In their plea agreement, Greenstein and Wilk admitted that their scheme helped taxpayers avoid paying approximately $240 million in taxes. They admitted that in 2001, they provided one taxpayer with a false loss figure of $614 million as part of the scheme. All taxes owed have since been paid.

The two men each face up to eight years in prison, but prosecutors plan to ask for no more than six years in prison when the men are sentenced by U.S. District Judge Ricardo S. Martinez on Jan. 28, 2011, in Seattle. Under their plea agreement, they will pay $7 million in penalties to the IRS related to their personal gain realized from the design, promotion and implementation of the fraudulent tax shelter.
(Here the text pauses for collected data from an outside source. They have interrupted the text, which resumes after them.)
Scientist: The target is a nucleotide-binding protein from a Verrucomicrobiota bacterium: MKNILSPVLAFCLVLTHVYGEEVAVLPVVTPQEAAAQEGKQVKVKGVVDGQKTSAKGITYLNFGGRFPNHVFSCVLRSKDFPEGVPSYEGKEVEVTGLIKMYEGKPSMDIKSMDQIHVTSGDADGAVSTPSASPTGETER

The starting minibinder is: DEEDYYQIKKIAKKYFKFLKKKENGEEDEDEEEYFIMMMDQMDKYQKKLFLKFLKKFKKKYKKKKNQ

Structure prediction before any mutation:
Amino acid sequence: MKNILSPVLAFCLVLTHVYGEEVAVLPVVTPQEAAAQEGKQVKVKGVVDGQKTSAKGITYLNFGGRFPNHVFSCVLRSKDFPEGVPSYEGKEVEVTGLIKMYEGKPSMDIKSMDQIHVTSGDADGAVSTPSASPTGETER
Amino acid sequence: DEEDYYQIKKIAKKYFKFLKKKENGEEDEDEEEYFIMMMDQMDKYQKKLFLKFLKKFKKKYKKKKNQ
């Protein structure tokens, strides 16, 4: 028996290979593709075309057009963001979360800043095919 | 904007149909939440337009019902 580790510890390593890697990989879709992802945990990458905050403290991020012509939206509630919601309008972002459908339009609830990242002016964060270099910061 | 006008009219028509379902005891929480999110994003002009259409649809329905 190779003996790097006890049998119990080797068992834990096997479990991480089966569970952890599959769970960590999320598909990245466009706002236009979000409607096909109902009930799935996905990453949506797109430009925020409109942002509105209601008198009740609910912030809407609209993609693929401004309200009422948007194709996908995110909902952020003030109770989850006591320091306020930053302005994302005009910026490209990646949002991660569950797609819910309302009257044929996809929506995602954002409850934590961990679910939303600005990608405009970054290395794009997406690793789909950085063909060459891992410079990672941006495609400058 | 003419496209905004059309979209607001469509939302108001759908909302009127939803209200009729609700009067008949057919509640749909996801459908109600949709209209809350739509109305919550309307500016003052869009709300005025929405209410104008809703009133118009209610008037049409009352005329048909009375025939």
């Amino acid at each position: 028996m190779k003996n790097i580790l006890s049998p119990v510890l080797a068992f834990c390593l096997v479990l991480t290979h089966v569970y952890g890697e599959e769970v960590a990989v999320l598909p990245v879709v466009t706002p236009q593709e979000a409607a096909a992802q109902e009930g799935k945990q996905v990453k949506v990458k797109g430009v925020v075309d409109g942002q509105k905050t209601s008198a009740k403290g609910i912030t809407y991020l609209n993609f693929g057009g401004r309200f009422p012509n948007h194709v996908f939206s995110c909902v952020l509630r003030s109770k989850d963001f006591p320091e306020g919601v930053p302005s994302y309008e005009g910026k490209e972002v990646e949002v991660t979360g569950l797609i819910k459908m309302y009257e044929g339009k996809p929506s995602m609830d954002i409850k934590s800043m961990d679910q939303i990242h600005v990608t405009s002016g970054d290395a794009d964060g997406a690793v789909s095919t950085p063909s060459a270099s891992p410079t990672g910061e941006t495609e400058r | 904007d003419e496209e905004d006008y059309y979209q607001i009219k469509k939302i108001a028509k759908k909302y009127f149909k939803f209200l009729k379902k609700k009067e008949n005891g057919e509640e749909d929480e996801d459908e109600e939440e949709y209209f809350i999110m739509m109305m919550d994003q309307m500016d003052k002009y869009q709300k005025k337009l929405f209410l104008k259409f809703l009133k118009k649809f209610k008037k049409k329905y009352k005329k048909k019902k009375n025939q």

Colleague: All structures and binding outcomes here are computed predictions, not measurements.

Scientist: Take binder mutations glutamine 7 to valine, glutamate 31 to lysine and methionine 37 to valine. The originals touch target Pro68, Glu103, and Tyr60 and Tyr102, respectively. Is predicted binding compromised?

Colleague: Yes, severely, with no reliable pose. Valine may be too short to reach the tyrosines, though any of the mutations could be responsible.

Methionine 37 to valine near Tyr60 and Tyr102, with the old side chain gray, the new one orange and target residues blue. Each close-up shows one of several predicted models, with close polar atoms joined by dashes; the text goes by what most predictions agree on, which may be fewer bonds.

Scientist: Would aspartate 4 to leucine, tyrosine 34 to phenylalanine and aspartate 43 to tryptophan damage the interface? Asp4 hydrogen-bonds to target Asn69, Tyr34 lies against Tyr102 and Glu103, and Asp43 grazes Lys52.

They will also pay all of the costs of their prosecution, estimated to be approximately $400,000. In addition, the men will be required to speak at their graduate schools about business and legal ethics.

Beginning in 1999 and continuing through August 2006, Greenstein and Wilk designed, implemented and defended before the IRS a fraudulent tax avoidance scheme known as POINT (Portfolio Optimized Investment Transaction). POINT purportedly permitted wealthy taxpayers who anticipated large capital gains to offset those gains by mixing those gains with losses derived from the sale of depreciated stock.
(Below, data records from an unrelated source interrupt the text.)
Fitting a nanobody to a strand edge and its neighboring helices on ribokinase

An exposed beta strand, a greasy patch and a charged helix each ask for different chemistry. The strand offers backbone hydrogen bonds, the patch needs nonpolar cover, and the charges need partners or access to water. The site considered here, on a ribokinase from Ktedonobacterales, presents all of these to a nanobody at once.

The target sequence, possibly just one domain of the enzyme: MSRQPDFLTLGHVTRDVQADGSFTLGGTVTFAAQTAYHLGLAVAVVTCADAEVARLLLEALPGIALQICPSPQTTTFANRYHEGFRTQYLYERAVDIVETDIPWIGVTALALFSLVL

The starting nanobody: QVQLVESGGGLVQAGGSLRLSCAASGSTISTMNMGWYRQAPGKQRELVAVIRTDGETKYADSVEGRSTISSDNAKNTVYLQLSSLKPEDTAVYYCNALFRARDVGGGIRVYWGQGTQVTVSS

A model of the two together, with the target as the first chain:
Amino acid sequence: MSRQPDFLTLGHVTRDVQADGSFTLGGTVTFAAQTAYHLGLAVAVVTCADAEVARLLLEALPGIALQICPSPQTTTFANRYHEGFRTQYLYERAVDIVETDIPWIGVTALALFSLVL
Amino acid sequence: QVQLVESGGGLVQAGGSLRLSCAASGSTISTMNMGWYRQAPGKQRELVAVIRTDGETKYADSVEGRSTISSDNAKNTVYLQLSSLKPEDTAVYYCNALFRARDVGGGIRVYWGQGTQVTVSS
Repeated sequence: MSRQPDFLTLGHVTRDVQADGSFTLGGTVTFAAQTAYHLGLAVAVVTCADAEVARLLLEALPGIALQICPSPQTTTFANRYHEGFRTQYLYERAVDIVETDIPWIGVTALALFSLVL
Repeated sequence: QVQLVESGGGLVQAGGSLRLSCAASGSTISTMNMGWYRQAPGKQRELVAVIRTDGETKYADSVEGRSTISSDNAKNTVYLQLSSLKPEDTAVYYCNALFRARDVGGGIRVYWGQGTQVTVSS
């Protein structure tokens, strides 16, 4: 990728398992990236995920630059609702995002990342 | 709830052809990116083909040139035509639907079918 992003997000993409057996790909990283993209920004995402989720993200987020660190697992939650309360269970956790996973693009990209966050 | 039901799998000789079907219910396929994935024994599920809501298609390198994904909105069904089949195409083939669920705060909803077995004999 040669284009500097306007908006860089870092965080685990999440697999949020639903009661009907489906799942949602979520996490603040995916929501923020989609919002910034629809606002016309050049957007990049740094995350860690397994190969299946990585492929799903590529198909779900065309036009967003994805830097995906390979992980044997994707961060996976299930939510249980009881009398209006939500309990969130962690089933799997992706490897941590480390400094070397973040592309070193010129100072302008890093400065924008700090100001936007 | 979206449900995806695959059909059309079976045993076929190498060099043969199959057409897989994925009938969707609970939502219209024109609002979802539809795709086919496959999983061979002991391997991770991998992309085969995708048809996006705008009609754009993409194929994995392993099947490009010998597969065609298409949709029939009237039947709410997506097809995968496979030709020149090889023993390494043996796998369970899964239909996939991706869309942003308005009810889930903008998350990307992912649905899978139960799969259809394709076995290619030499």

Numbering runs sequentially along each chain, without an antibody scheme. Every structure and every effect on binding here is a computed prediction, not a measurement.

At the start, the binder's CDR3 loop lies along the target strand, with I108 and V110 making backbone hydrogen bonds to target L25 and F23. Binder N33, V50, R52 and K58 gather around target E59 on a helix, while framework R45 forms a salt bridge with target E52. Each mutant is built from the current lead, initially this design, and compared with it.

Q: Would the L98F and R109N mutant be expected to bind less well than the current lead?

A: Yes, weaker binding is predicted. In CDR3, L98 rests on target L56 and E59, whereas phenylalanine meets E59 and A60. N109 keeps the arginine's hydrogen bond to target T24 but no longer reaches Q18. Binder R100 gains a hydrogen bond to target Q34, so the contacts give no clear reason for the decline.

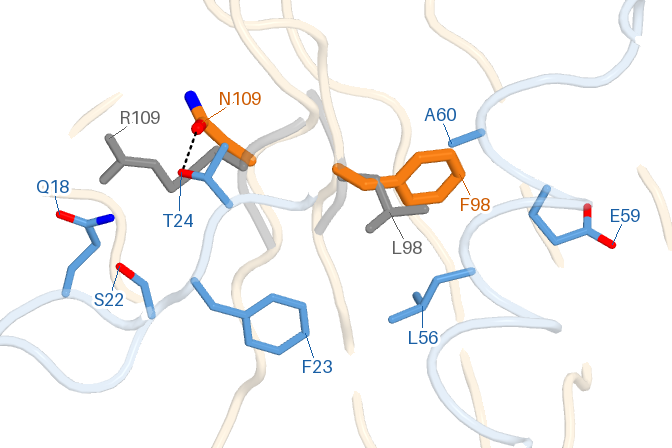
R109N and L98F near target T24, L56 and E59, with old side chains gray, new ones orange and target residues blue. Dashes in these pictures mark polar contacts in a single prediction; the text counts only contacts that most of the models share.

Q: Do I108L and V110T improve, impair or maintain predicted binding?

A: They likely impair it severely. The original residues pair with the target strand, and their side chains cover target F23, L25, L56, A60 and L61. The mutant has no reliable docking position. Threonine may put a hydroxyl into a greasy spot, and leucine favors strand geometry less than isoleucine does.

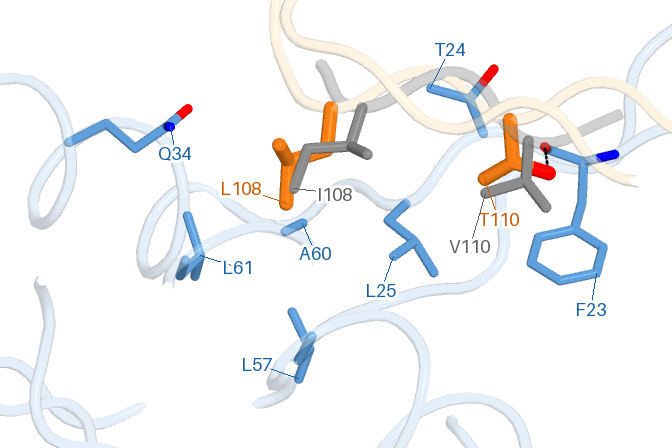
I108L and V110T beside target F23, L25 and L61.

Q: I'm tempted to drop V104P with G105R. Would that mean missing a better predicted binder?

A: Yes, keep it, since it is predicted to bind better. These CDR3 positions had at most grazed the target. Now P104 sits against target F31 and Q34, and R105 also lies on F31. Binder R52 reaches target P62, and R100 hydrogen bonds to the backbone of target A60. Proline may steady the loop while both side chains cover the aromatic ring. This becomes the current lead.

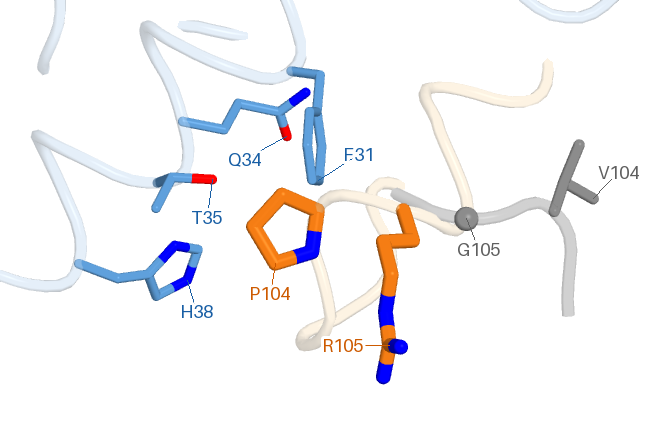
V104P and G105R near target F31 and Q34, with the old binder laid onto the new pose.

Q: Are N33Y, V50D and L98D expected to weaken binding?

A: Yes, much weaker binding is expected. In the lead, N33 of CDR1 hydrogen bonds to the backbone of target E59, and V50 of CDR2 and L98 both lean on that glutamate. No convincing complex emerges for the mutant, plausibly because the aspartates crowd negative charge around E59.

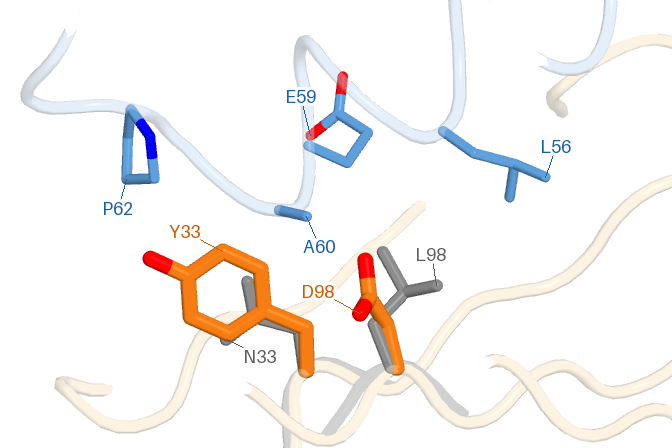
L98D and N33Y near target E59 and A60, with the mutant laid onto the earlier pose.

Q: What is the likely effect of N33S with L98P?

Clients were told that a certain offshore investment fund owned billions of dollars worth of stock in well-known, publicly traded U.S. technology companies that had depreciated in value. The offshore investment fund purportedly formed various offshore and onshore partnership entities and contributed portions of its portfolio of stock into these entities.

Because of certain provisions in the Tax Code, the POINT clients were advised that if they purchased one of these partnerships from the offshore fund, they could inherit the unrealized losses in the stocks and use them to shelter the gains from sales of other assets, and greatly reduce their tax liability.

Greenstein and Wilk did not tell clients, or the attorneys who evaluated the proposals, that the POINT transaction was predicated on a sham. They knew but did not disclose that there was no offshore investment fund, and that no shares of stock were actually purchased and possessed by any offshore investment fund. They knew that the purported offshore investment fund was merely a shell entity with nominee administrators and no assets or employees.

“These defendants defrauded the IRS by fashioning a fraudulent tax shelter which they promoted to the wealthiest taxpayers,” said Robert Westinghouse, criminal chief of the U.S. Attorney’s Office. “They lied to the IRS, to the taxpayers and to the taxpayers’ financial advisors in an attempt to evade taxes on more than $1.3 billion in real capital gains. The IRS saw through this scheme, and collected all the back taxes, totaling more than $240 million. Now these defendants will face extended periods of incarceration, forfeit the profits they made on this scheme, and pay for the prosecution that held them accountable.”

Prior to sentencing both men are required to return to their graduate schools and speak to students about business and legal ethics and their criminal conduct. Greenstein will speak at the University of Washington School of Business, and Wilk will speak at NYU Law School. Westinghouse will attend both presentations to ensure that the men candidly discuss their criminal conduct and unethical choices.